The plaintiff was the owner of premises No. 311 East One Hundred and Fourth street, in the city of New York. On the 28th of April, 1886, they were at plaintiff’s direction put up to be sold at public auction by Mr. Richard V. Harnett, auctioneer. The learned referee has found as a fact that the defendant bid therefor the sum of $11,800, and that the property was knocked down to him at that price. The evidence on this point was very convicting, and such finding must govern on this appeal. Defendant did not comply with the terms of sale and refused to complete such purchase. Thereafter, under such original terms of sale, the property was exposed for sale by the same auctioneer for the defendant’s account, and knocked down to a bidder for the sum of $10,200. This action is brought to recover the difference between the amount bid by defendant at the first sale and the amount realized on the resale. Defendant’s legal defense to such claim is the statute of frauds. This law requires that “every contract for the leasing for a longer period than one year, or for the sale of any lands, shall be void, unless the contract, or some note or memorandum thereof, expressing the consideration, be in writing, and be subscribed by the party by whom the lease or sale is to be made. Every instrument required to be subscribed by any party under the last preceding section maybe subscribed by the agent of such party lawfully authorized. ” It appears that Mr. Harnett was the properly constituted agent of the owner for the conducting of such sale; the only question is as to the sufficiency of the paper signed by him.

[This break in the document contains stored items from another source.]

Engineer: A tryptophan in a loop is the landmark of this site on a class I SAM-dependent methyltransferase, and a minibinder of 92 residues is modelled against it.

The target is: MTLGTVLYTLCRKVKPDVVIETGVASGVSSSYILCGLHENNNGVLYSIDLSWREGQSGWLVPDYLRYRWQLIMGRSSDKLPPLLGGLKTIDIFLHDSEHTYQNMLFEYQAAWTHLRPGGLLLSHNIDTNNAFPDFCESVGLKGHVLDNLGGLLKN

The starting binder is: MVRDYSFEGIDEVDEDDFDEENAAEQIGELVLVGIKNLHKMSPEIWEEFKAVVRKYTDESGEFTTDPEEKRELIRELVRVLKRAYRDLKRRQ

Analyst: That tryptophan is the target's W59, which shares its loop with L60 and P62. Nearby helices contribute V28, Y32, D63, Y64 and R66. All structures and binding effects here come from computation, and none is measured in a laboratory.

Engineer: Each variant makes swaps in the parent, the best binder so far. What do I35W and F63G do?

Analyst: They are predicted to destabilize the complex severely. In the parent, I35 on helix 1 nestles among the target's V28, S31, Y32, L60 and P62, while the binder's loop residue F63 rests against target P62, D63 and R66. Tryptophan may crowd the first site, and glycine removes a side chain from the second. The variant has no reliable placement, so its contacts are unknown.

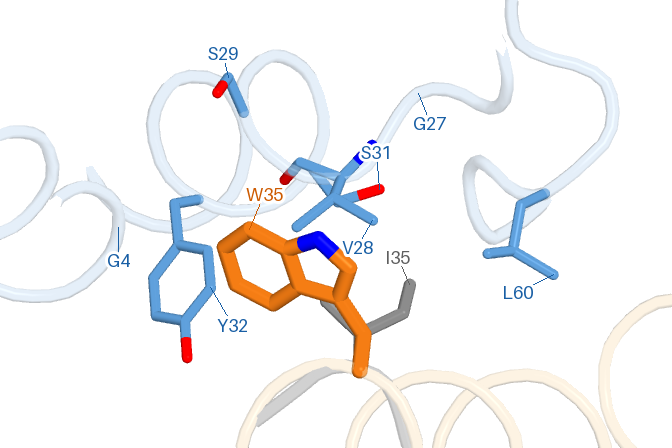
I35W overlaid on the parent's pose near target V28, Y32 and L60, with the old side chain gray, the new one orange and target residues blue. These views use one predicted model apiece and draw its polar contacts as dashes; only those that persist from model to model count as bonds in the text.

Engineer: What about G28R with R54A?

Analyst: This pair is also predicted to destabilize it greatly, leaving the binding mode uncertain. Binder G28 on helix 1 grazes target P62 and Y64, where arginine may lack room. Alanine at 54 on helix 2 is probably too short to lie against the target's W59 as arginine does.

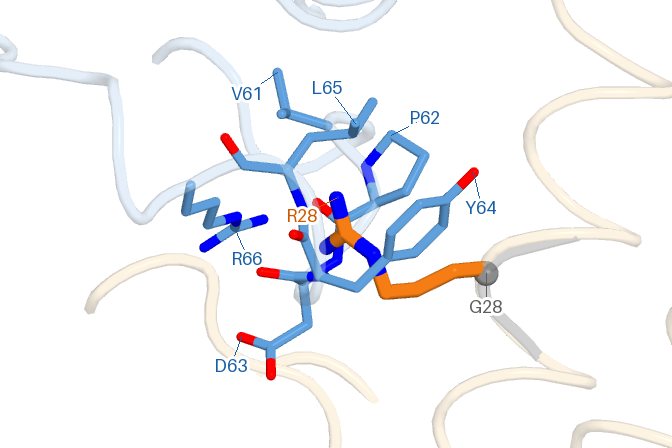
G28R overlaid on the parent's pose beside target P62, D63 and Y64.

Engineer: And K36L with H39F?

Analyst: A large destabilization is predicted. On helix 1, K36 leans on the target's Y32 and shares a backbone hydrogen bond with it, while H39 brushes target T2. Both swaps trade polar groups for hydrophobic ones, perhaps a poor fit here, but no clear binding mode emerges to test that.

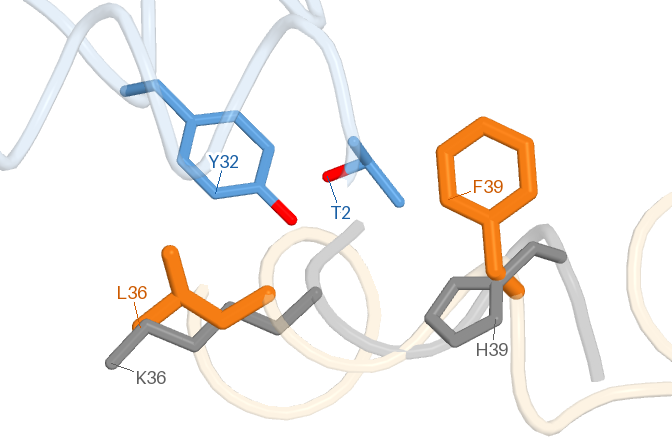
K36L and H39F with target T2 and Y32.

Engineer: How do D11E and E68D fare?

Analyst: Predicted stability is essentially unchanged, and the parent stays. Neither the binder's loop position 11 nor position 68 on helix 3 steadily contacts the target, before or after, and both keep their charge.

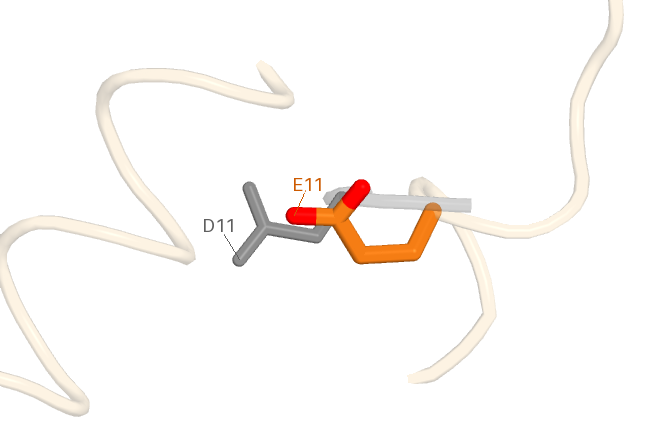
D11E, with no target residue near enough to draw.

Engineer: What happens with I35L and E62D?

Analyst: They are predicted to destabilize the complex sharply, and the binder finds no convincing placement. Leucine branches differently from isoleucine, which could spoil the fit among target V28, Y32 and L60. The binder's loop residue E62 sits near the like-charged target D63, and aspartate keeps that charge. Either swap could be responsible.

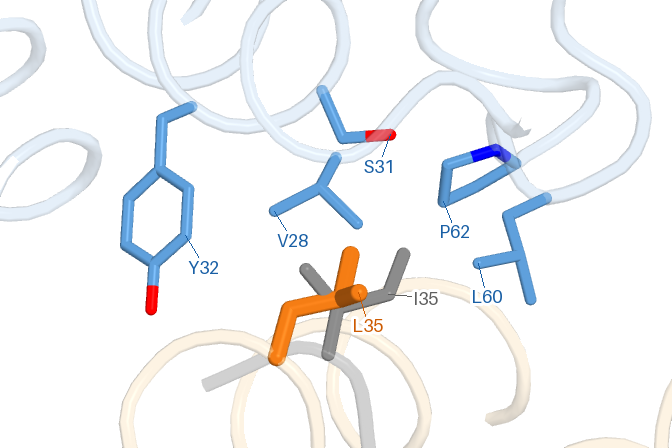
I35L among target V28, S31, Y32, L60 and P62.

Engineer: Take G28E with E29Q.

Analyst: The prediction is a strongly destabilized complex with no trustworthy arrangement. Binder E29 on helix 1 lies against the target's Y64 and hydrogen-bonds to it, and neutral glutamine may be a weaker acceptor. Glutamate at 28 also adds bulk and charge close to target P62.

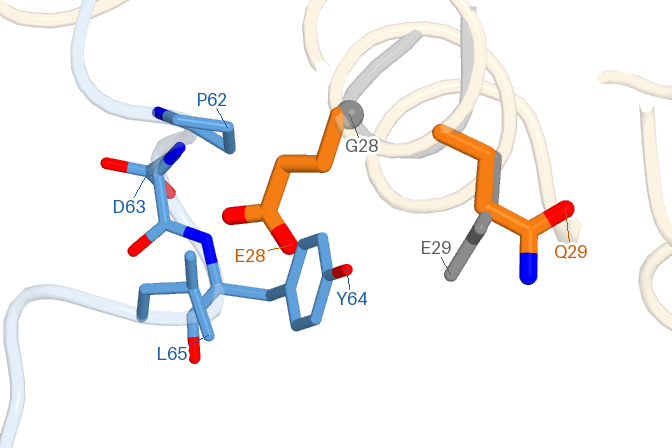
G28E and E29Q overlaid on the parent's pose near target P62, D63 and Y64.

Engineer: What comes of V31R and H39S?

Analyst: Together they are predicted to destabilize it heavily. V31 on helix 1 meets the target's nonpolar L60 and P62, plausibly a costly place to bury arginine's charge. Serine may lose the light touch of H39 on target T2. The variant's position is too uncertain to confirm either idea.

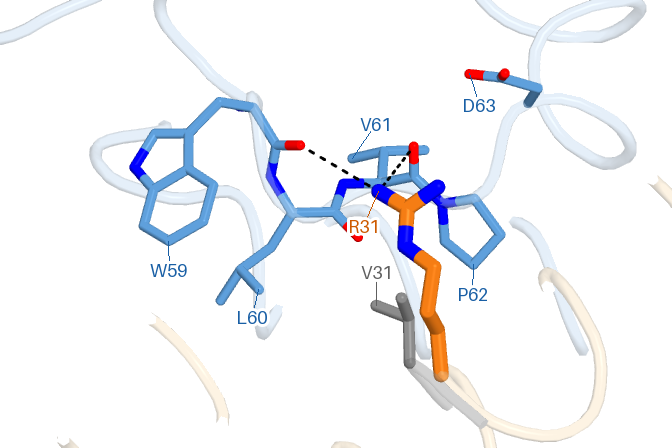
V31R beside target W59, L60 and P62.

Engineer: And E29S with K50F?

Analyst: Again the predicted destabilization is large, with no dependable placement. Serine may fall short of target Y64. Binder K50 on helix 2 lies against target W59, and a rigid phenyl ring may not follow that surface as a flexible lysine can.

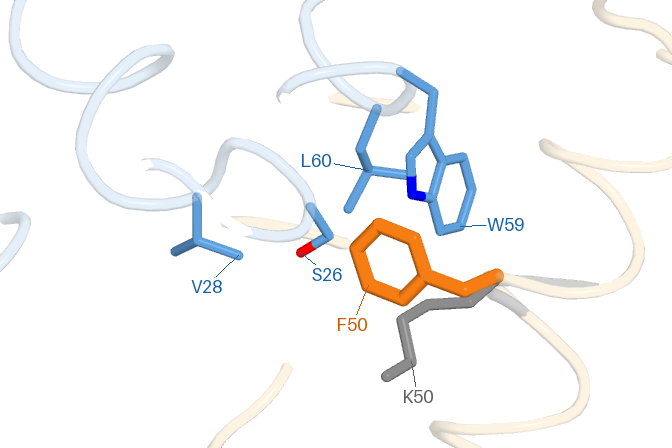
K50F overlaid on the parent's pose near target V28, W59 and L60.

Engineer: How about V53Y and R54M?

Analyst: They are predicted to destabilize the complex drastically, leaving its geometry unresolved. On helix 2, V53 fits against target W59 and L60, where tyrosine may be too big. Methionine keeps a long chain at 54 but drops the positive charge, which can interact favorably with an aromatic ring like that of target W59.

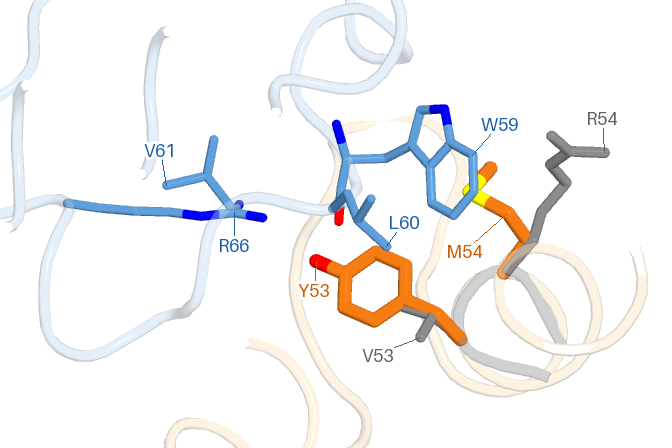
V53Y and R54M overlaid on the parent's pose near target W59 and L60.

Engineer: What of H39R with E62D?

A principal may be bound by her agent in a case within the statute of frauds, though the agent sign merely his own name, and the principal’s name does not appear in the instrument. Dykers v. Townsend, 24 N. Y. 57. Shortly after making the sale of April 28, 1886, to defendant, the auctioneer signed the following memorandum written on a page of his sales-book:
“bill of sale.
“Wednesday, April 28, 1888.
“311 East 104th street.
“ “ ... 11,000. Terms sale.
“ «... 250. 700.
“ “ ... 500 at 5 per cent.
“ “ - - 11,750. 2d M.
“ - - 11,800. 3,000.
“ «... J. A. Newwitter, at 6 per cent.
“ “ - 4 Fine street. Can be paid.
“Richard V. Harnett.”
*74We think that this paper satisfied the statute, and will uphold the contract. The very phraseology of the law implies that the legislature intended to allow for the exigencies and haste of business. A carefully worded agreement is not required; a “note” or “memorandum” thereof is made sufficient, provided the consideration is expressed. Mr. Harnett’s memorandum of the sale, though consisting largely of abbreviations, is perfectly intelligible, and is complete in itself. See Foot v. Webb, 59 Barb. 38. Defendant’s main argument against the adequacy of the auctioneer’s memorandum is founded upon the case of Wright v. Weeks, 25 N. Y. 153. But there the instrument relied on was, on its face, incomplete. It provided for the sale of lands “ upon terms as specified,” thereby showing that it was understood that part of the contract should remain in paroi. That case is therefore distinguishable from the case at bar. The case of Smith v. Jones, 7 Leigh, 165, cited on the brief of the learned counsel for plaintiff, is closely analogous on the facts, and we concur in the reasoning of the opinions as well as the results reached.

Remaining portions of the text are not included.